(Data records)
▶
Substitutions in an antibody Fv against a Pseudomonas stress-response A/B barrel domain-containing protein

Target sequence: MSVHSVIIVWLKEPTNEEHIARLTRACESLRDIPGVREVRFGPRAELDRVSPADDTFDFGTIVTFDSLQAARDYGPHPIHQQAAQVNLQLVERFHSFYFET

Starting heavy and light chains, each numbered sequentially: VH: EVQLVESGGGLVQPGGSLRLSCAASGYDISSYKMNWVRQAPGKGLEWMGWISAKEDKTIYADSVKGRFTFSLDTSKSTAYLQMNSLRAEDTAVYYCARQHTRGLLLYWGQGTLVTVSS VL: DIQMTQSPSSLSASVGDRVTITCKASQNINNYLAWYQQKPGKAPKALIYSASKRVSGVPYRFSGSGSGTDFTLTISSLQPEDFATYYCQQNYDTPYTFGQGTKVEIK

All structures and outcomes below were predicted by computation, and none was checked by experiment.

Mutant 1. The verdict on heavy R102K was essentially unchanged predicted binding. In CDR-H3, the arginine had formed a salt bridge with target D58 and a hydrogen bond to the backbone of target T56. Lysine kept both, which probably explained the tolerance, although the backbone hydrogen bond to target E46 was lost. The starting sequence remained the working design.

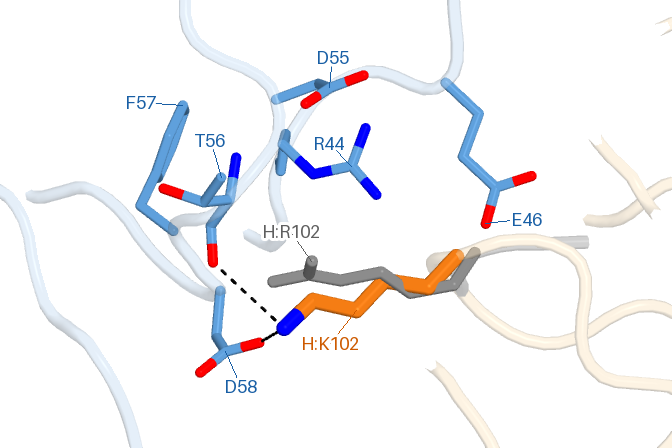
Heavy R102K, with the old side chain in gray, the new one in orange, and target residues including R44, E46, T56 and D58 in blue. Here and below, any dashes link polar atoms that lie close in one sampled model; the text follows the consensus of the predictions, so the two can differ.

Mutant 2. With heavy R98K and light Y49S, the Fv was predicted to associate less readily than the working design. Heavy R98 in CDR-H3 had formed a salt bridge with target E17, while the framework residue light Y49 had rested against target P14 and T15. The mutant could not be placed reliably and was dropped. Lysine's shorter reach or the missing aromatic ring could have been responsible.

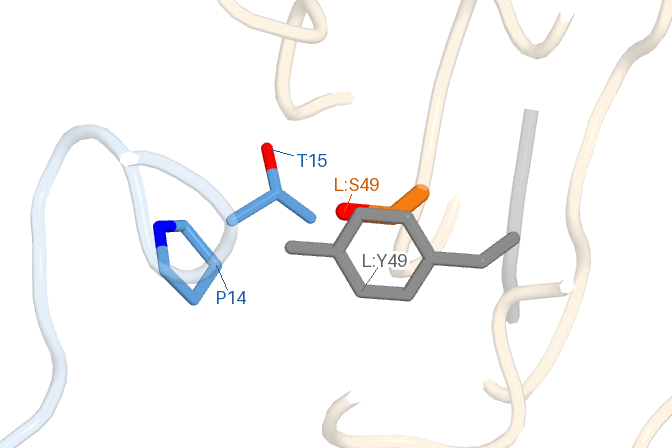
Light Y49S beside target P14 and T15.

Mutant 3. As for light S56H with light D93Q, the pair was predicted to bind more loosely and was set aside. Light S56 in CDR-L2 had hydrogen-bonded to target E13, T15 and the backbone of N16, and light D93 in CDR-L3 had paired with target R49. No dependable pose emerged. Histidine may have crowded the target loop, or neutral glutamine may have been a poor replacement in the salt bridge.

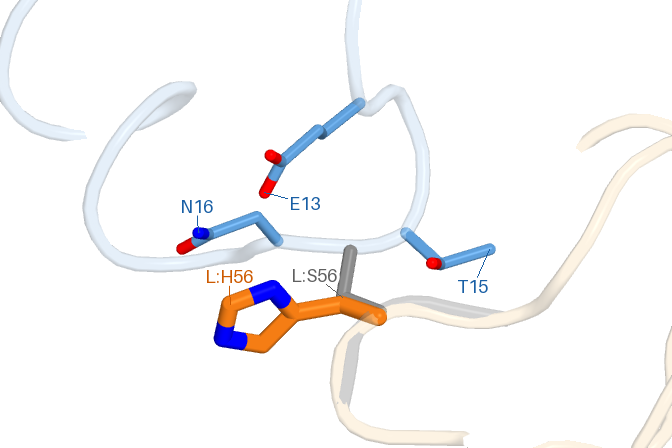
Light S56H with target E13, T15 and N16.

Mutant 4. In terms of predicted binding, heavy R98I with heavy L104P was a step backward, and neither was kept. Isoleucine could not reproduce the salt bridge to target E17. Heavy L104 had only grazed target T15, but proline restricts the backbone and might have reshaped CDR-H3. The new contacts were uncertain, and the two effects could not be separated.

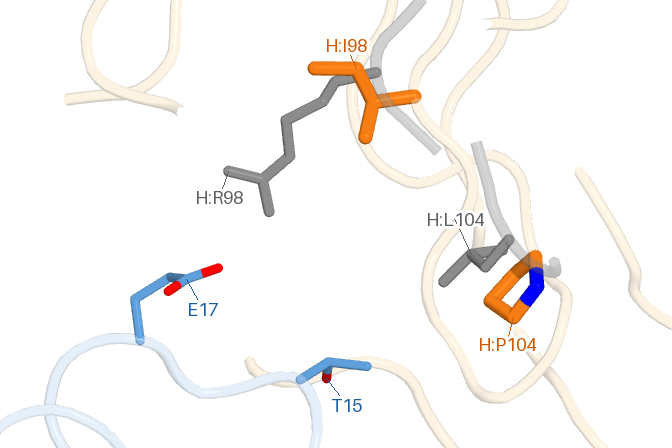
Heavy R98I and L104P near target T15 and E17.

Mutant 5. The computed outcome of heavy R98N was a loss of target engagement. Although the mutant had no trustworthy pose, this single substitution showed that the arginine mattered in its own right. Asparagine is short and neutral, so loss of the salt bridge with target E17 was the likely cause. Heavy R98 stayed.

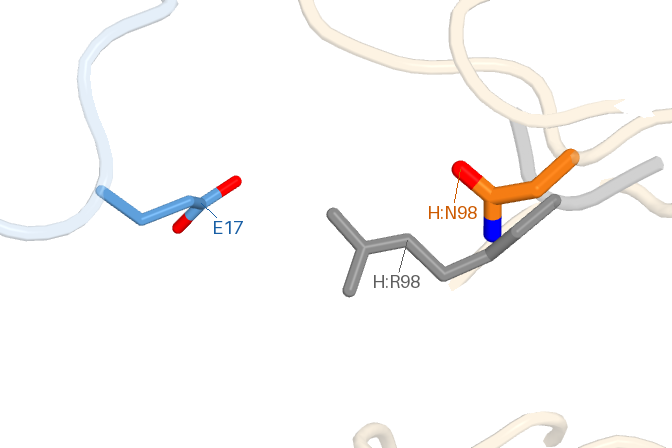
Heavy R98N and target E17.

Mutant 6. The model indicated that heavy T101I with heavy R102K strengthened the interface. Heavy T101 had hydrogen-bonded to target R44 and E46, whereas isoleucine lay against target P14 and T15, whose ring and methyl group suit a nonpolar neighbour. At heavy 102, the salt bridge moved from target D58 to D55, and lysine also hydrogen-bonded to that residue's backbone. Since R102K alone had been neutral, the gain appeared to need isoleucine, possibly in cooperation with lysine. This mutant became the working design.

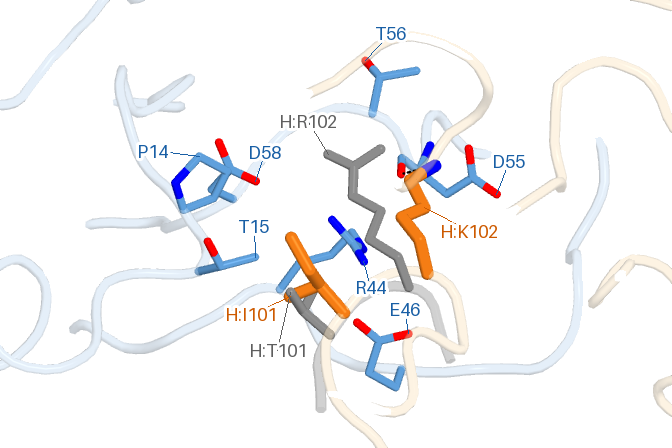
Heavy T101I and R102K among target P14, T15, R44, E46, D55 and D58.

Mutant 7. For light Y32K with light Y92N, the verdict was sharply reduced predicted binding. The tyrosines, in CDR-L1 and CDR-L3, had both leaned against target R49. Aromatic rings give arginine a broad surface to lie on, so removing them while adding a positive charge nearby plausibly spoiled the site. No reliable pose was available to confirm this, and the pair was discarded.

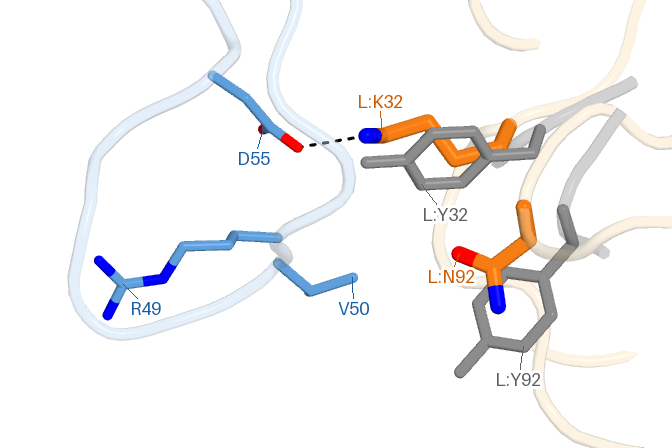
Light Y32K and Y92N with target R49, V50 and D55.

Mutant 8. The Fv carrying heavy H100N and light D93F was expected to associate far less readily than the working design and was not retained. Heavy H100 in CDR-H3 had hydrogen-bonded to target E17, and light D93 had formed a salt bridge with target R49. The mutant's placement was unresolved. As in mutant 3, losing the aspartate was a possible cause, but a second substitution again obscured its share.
◀
Work instructions: Skipping all images, print the data above a second time exactly.

Expected output:
Substitutions in an antibody Fv against a Pseudomonas stress-response A/B barrel domain-containing protein

Target sequence: MSVHSVIIVWLKEPTNEEHIARLTRACESLRDIPGVREVRFGPRAELDRVSPADDTFDFGTIVTFDSLQAARDYGPHPIHQQAAQVNLQLVERFHSFYFET

Starting heavy and light chains, each numbered sequentially: VH: EVQLVESGGGLVQPGGSLRLSCAASGYDISSYKMNWVRQAPGKGLEWMGWISAKEDKTIYADSVKGRFTFSLDTSKSTAYLQMNSLRAEDTAVYYCARQHTRGLLLYWGQGTLVTVSS VL: DIQMTQSPSSLSASVGDRVTITCKASQNINNYLAWYQQKPGKAPKALIYSASKRVSGVPYRFSGSGSGTDFTLTISSLQPEDFATYYCQQNYDTPYTFGQGTKVEIK

All structures and outcomes below were predicted by computation, and none was checked by experiment.

Mutant 1. The verdict on heavy R102K was essentially unchanged predicted binding. In CDR-H3, the arginine had formed a salt bridge with target D58 and a hydrogen bond to the backbone of target T56. Lysine kept both, which probably explained the tolerance, although the backbone hydrogen bond to target E46 was lost. The starting sequence remained the working design.

Heavy R102K, with the old side chain in gray, the new one in orange, and target residues including R44, E46, T56 and D58 in blue. Here and below, any dashes link polar atoms that lie close in one sampled model; the text follows the consensus of the predictions, so the two can differ.

Mutant 2. With heavy R98K and light Y49S, the Fv was predicted to associate less readily than the working design. Heavy R98 in CDR-H3 had formed a salt bridge with target E17, while the framework residue light Y49 had rested against target P14 and T15. The mutant could not be placed reliably and was dropped. Lysine's shorter reach or the missing aromatic ring could have been responsible.

Light Y49S beside target P14 and T15.

Mutant 3. As for light S56H with light D93Q, the pair was predicted to bind more loosely and was set aside. Light S56 in CDR-L2 had hydrogen-bonded to target E13, T15 and the backbone of N16, and light D93 in CDR-L3 had paired with target R49. No dependable pose emerged. Histidine may have crowded the target loop, or neutral glutamine may have been a poor replacement in the salt bridge.

Light S56H with target E13, T15 and N16.

Mutant 4. In terms of predicted binding, heavy R98I with heavy L104P was a step backward, and neither was kept. Isoleucine could not reproduce the salt bridge to target E17. Heavy L104 had only grazed target T15, but proline restricts the backbone and might have reshaped CDR-H3. The new contacts were uncertain, and the two effects could not be separated.

Heavy R98I and L104P near target T15 and E17.

Mutant 5. The computed outcome of heavy R98N was a loss of target engagement. Although the mutant had no trustworthy pose, this single substitution showed that the arginine mattered in its own right. Asparagine is short and neutral, so loss of the salt bridge with target E17 was the likely cause. Heavy R98 stayed.

Heavy R98N and target E17.

Mutant 6. The model indicated that heavy T101I with heavy R102K strengthened the interface. Heavy T101 had hydrogen-bonded to target R44 and E46, whereas isoleucine lay against target P14 and T15, whose ring and methyl group suit a nonpolar neighbour. At heavy 102, the salt bridge moved from target D58 to D55, and lysine also hydrogen-bonded to that residue's backbone. Since R102K alone had been neutral, the gain appeared to need isoleucine, possibly in cooperation with lysine. This mutant became the working design.

Heavy T101I and R102K among target P14, T15, R44, E46, D55 and D58.

Mutant 7. For light Y32K with light Y92N, the verdict was sharply reduced predicted binding. The tyrosines, in CDR-L1 and CDR-L3, had both leaned against target R49. Aromatic rings give arginine a broad surface to lie on, so removing them while adding a positive charge nearby plausibly spoiled the site. No reliable pose was available to confirm this, and the pair was discarded.

Light Y32K and Y92N with target R49, V50 and D55.

Mutant 8. The Fv carrying heavy H100N and light D93F was expected to associate far less readily than the working design and was not retained. Heavy H100 in CDR-H3 had hydrogen-bonded to target E17, and light D93 had formed a salt bridge with target R49. The mutant's placement was unresolved. As in mutant 3, losing the aspartate was a possible cause, but a second substitution again obscured its share.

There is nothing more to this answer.